The N.F.L., faced with increasing concern about the toll of concussions and confronted with litigation involving thousands of former players, is planning to form a partnership with General Electric to jump-start development of imaging technology that would detect concussions and encourage the creation of materials to better protect the brain. The four-year initiative, which is expected to begin in March with at least $50 million from the league and G.E., is the result of a late October conversation between Commissioner Roger Goodell and G.E.’s chief executive, Jeffrey Immelt, a former offensive tackle at Dartmouth. When Goodell explained his idea of getting leading companies in innovation to join the N.F.L. to accelerate research, Immelt said he wanted to help. After years of insisting there was no link between head injuries sustained on the field and long-term cognitive impairment, the N.F.L. has altered rules, fined and suspended players who hit opponents in the head and contributed millions of dollars for the study of head injuries. “Is this their way of defending themselves with this cloud over the sport?
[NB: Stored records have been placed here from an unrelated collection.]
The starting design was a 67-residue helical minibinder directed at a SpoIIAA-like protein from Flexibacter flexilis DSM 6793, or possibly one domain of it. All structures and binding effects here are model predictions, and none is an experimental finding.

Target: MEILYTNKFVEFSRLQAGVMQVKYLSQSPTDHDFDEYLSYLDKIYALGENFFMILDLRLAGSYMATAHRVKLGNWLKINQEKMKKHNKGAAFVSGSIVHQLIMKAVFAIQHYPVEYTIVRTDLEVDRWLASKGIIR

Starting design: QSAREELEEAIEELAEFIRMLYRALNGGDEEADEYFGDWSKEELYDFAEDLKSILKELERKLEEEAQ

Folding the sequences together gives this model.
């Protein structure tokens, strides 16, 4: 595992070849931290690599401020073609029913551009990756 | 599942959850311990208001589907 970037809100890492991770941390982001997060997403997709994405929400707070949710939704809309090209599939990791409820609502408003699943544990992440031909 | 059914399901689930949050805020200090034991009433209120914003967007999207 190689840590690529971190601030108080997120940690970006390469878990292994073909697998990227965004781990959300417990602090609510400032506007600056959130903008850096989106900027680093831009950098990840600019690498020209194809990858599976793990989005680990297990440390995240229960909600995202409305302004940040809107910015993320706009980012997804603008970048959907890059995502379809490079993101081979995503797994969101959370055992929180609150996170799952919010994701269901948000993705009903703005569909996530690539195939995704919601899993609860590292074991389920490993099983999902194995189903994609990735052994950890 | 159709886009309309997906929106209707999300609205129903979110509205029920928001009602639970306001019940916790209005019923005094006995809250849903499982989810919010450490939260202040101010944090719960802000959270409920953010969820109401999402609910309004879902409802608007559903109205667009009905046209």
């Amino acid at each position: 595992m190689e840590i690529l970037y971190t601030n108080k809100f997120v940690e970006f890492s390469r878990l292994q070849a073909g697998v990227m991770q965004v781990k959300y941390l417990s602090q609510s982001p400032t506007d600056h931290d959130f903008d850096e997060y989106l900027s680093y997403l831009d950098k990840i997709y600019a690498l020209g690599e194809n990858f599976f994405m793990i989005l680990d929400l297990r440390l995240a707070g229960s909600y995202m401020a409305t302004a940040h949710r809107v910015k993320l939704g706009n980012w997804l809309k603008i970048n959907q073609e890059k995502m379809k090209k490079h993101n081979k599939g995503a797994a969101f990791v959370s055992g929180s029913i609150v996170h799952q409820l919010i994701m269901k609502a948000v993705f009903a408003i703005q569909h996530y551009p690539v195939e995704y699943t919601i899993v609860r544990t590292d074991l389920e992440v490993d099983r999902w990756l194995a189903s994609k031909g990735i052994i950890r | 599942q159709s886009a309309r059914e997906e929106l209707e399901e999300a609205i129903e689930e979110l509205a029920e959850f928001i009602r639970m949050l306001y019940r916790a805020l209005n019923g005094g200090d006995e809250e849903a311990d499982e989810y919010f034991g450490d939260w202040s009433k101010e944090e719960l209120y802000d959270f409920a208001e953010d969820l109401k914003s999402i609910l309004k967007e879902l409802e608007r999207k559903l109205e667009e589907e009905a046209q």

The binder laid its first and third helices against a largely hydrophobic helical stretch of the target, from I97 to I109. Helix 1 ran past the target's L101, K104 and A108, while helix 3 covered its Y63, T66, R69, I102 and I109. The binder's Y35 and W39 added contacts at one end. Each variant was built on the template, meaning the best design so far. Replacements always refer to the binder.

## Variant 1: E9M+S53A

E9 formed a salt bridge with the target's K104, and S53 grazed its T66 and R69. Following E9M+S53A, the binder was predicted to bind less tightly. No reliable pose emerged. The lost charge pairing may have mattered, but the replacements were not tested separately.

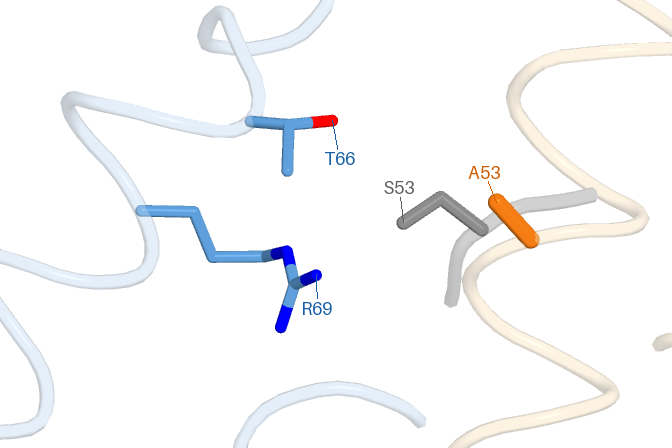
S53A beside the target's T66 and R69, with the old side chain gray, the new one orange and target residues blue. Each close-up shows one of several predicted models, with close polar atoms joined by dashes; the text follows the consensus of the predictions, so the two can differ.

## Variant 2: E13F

I’d be lying if I told you it had nothing to do with it,” Kevin Guskiewicz, the founding director of the Matthew Gfeller Sport-Related Traumatic Brain Injury Research Center at the University of North Carolina, said of the initiative. Guskiewicz is a member of the league’s Head, Neck and Spine Committee and the chairman of a subcommittee focused on safety equipment and playing rules. He will work with the N.F.L. and G.E. to identify areas of focus. “They’ve got to protect their image right now; the headlines are not good headlines,” he said, referring to the league. “Football has an image problem. There is some of that. But I do think the N.F.L. is smart to partner with some major technology gurus.”